无机纳米粒子/高分子复合材料在熔融共混或熔融纺丝过程中，容易造成粘度高，界面相容性差，而且很难消除粒子团聚体，这些不利因素在聚合物加工领域中严重制约复合材料综合性能和纳米粒子功效发挥，而低粘度、结构可控无溶剂型核壳纳米粒子引入聚合物将同时解决以上问题。本项目拟通过酸碱反应一步法制备一系列流变性能和接枝状态可单一调控的单分散核壳纳米SiO2类流体；系统研究接枝状态各因素(接枝率、接枝长度和分子类型等)对纳米类流体粘弹行为影响，揭示决定固体SiO2纳米粒子分散及其具有流动行为关键因素；考察剪切过程中粒子结构稳定性和流变行为，并结合在线/间歇观察不同接枝状态的单分散纳米类流体在聚合物中的分散机制及粒子-粒子和接枝链/基体分子链相互作用，构建针对纳米类流体微观结构调控复合材料的结构与性能方法和理论。研究成果可为熔融共混或复合纺丝的无机粒子母料设计和高分散性复合纤维的生产提供理论依据和技术支撑。
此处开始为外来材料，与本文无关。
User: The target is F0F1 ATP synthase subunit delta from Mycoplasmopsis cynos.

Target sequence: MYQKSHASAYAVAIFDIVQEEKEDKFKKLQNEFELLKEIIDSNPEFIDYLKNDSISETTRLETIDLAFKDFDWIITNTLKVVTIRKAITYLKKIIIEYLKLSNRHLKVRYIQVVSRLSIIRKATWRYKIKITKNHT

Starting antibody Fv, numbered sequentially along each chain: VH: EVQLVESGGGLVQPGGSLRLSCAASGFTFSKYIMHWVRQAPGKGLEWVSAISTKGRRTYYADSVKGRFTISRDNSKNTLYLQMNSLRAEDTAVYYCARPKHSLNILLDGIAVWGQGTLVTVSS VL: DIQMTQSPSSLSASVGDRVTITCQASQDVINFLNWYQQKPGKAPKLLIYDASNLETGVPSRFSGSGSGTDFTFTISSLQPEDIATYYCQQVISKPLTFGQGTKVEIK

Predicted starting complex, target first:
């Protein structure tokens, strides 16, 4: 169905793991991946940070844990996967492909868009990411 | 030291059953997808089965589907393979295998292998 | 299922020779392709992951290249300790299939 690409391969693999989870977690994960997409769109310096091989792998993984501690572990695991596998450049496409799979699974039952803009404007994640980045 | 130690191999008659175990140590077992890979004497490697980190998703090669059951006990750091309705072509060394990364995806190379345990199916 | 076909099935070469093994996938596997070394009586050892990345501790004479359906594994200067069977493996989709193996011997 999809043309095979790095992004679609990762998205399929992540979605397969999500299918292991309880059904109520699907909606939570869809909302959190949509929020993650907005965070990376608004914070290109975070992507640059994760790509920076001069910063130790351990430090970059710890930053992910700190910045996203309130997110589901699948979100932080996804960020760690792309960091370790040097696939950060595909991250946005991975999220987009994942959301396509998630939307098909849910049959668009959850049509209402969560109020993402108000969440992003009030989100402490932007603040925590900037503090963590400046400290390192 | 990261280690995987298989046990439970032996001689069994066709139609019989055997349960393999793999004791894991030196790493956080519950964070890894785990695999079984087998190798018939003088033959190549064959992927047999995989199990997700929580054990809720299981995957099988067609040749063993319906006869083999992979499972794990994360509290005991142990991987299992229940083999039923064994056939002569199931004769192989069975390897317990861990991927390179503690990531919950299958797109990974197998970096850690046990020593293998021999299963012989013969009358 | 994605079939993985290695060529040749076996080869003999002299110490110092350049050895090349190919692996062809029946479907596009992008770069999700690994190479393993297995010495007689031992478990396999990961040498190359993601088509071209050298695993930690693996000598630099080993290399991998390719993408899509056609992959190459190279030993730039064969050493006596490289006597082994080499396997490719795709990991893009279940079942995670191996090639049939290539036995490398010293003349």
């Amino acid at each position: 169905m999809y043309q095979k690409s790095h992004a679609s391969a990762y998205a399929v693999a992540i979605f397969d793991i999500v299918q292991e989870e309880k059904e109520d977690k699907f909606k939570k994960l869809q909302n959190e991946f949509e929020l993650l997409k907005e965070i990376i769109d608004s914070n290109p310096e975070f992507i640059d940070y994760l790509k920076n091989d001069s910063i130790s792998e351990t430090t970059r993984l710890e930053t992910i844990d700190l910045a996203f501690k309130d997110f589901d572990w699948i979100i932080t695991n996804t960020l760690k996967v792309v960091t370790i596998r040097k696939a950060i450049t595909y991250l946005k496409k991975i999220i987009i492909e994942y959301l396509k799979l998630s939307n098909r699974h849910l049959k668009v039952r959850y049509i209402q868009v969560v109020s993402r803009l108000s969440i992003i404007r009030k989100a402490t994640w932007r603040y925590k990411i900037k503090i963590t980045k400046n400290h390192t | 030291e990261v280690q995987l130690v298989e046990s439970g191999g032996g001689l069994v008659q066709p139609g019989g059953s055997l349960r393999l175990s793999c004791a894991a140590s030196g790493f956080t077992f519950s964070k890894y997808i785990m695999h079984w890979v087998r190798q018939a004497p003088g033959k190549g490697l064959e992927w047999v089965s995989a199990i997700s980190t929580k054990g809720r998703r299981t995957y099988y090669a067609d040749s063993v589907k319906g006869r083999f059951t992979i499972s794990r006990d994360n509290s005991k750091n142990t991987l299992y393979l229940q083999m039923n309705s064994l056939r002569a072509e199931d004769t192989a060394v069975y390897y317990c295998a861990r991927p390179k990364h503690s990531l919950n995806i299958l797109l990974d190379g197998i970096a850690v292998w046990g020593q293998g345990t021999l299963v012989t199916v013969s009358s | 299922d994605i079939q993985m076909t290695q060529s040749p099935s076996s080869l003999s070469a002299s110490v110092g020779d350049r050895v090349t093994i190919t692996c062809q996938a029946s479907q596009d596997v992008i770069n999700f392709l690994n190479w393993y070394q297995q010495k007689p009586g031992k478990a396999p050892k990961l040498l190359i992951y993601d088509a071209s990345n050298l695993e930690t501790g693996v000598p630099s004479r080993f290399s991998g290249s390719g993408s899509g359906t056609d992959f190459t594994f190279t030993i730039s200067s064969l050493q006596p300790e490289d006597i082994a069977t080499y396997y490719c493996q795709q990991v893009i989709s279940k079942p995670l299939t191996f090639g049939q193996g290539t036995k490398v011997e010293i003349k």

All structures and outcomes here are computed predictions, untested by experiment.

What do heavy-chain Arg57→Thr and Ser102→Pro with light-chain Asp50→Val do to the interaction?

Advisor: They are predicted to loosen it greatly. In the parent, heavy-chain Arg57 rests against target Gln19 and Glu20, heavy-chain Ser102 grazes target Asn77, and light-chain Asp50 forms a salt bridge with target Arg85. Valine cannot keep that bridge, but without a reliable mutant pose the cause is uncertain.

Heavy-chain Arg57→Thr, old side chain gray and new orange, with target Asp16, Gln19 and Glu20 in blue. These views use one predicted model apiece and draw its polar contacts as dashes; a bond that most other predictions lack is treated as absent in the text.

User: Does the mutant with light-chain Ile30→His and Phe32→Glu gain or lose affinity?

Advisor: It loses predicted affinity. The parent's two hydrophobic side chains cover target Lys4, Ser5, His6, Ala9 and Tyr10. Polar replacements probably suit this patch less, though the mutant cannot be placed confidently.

本项目拟针对无机纳米粒子/高分子复合材料制备过程中粘度高、粒子团聚等技术问题。采用离子交换法制备了一系列单分散的核壳SiO2纳米流体，研究流变行为，发现通过改变壳层厚度(2.3～7.3 nm)能显著调控流体的粘度和模量；此外流体熔融温度与壳层分子链的长度有关，表明壳层长链离子自身熔融温度高低对调控纳米流体流动行为起到关键作用。同时通过对埃落石(HNTs)进行表明羟基化处理，首次合成了HNTs流体并用于制备HNTs/聚苯乙烯复合材料，发现仅仅0.39 wt% HNTs填充量，其力学性能达到最高，而且在填料临界阈值(0.45 wt%)左右，热导率急剧上升，这与纳米流体在聚合物基体中高度分散及表面有机长链离子相容性较好有关。而且，在项目的进行过程中，申请人探索了采用基于氢键相互作用方法制备炭黑流体、SiO2/氧化石墨烯杂化流体，该方法过程简单，环保。其原理利用PEO-b-PPO-b-PEO嵌段共聚物与粒子表面羟基相互作用形成氢键，降低了嵌段共聚物结晶温度，在40-60oC范围内出现固-液转变点。该方法不需要对粒子表面进行化学处理，适用于一系列无机纳米粒子表面物理改性，具有重要的学术和工业应用价值。项目执行期内，共发表标注基金资助的论文12篇。